O Blog do Jeso coletou a opinão de 4 advogados que militam no estado sobre a nova lei, incluída no chamado pacote anticrimes.

Alexandre Paiva, advogado com atuação principalmente em Belém.

 

“O aumento do tempo máximo de cumprimento de pena, representa na verdade, a filosofia punitivista do atual governo. É uma medida que joga para a plateia, haja vista que o percentual de apenados que cumprirão tal reprimenda é ínfimo. De igual modo a medida é fictícia, pois o mero aumento no cumprimento não inibirá o delinquente da prática de crimes. O combate a violência começa com políticas públicas efetivas, melhorias educacionais e sociais e não combatendo o efeito ao invés da causa”.


Isaac Lisboa, advogado com banca sediada em Santarém:

“Historicamente, toda vez que se buscou reduzir a criminalidade com aumento das penas, o resultado foi a frustração. O que reduz a criminalidade é a implementação de políticas públicas inclusivas, que vise dar condições sociais que respeite a dignidade, com acesso à educação que promova a oportunidade a todos. Associado a isso, sem dúvida, está a atuação estatal eficaz na solução do crime. O recrudescimento penal representa a política carcerária adotada por esse governo, que não sente vergonha em afirmar que nem todos seres humanos têm direitos humanos. Infelizmente, tal recrudescimento culmina na triste verdade que dificilmente alguém conseguirá sobreviver por 40 anos em um presídio brasileiro”.


Joaquim Freitas Neto, advogado com atuação em Altamira e entorno:

“Trata-se de uma lei inconstitucional.
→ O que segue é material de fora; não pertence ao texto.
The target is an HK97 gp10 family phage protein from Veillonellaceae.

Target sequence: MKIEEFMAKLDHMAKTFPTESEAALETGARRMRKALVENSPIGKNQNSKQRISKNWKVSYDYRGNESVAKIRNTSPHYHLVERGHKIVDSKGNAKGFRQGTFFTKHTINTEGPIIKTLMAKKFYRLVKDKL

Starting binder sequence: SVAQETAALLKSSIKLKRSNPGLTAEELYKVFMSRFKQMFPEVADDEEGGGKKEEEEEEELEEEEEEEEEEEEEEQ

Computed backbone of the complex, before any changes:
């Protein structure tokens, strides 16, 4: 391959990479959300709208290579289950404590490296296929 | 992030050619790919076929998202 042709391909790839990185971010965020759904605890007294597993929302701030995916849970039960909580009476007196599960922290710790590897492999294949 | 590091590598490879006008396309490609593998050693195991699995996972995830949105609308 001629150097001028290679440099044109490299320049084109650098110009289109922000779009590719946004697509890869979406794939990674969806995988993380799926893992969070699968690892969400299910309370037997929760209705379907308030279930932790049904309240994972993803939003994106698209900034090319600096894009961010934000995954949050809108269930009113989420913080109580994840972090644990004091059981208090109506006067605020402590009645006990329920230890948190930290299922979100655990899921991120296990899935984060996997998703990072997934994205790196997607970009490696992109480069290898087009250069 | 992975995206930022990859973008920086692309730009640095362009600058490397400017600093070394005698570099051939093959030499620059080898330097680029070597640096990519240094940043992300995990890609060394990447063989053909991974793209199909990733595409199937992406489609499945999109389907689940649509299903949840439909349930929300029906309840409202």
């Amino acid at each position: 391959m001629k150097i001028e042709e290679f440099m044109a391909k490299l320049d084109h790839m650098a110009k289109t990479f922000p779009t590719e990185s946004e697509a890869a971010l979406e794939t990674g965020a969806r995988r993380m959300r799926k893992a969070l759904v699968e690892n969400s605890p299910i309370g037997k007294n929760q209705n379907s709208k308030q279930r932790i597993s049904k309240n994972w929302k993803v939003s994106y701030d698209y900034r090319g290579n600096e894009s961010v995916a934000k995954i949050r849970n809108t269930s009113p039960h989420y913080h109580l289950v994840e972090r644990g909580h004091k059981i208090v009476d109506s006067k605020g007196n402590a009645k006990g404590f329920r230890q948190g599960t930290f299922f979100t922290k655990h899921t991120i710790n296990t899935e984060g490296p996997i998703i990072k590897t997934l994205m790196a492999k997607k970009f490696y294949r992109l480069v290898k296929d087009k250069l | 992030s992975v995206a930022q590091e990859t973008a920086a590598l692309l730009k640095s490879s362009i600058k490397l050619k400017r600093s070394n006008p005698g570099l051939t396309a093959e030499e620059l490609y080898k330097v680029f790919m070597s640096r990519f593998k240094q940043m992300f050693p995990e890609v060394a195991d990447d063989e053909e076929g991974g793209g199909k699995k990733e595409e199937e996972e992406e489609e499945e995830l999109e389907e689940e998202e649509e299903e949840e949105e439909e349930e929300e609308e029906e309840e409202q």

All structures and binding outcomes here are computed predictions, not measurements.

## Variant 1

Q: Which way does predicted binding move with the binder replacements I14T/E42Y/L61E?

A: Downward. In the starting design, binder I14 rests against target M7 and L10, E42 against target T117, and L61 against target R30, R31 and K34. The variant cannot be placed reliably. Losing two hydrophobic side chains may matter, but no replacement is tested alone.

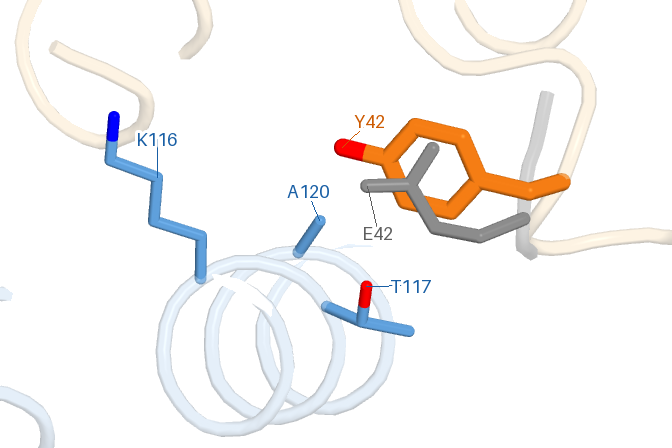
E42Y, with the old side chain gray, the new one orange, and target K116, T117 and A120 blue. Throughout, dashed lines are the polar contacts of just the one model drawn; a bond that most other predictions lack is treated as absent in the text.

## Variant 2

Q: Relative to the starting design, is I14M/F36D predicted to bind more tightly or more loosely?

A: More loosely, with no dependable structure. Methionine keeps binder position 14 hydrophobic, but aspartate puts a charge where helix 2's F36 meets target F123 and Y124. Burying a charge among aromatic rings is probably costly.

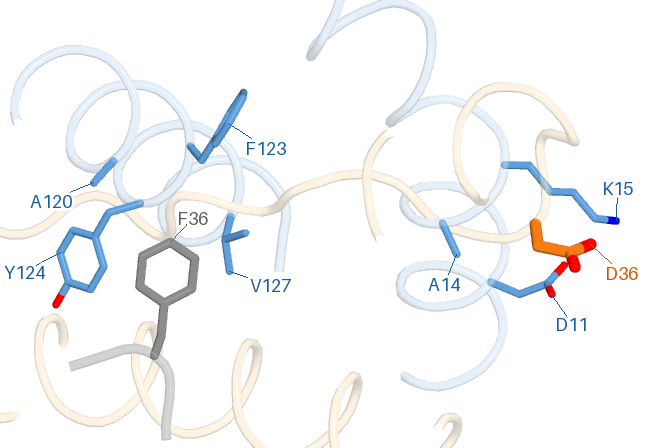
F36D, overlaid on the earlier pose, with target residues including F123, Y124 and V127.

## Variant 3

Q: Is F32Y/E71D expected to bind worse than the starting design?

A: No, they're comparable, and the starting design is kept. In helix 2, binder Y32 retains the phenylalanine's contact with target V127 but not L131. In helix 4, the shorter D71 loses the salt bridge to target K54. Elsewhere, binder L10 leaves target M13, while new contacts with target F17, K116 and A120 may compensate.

A Constituição declara expressamente no artigo 5º o limite de 30 anos. Esse dispositivo do pacote anticrime vai ser objeto de ação de inconstitucionalidade logo logo. É só aguardar”.


Celso Furtado, advogado com atuação, principalmente, em Santarém:

“Como não temos condenação perpétua, 40 anos será viável para crimes hediondos com requintes de crueldade. Como advogado com atuação na área criminal, vejo com reserva essa lei, pois vai depender de condenação mínima até o máximo, para cada crime. A progressão de regime vai ter que ser revista também para o tempo de cumprimento da pena imposta. Para essa questão de 40 anos vai depender de como será aplicada do tempo mínimo ao tempo máximo. Mexer agora não sou favorável. Tem que haver estudo profundo para que possa mudar a regra”.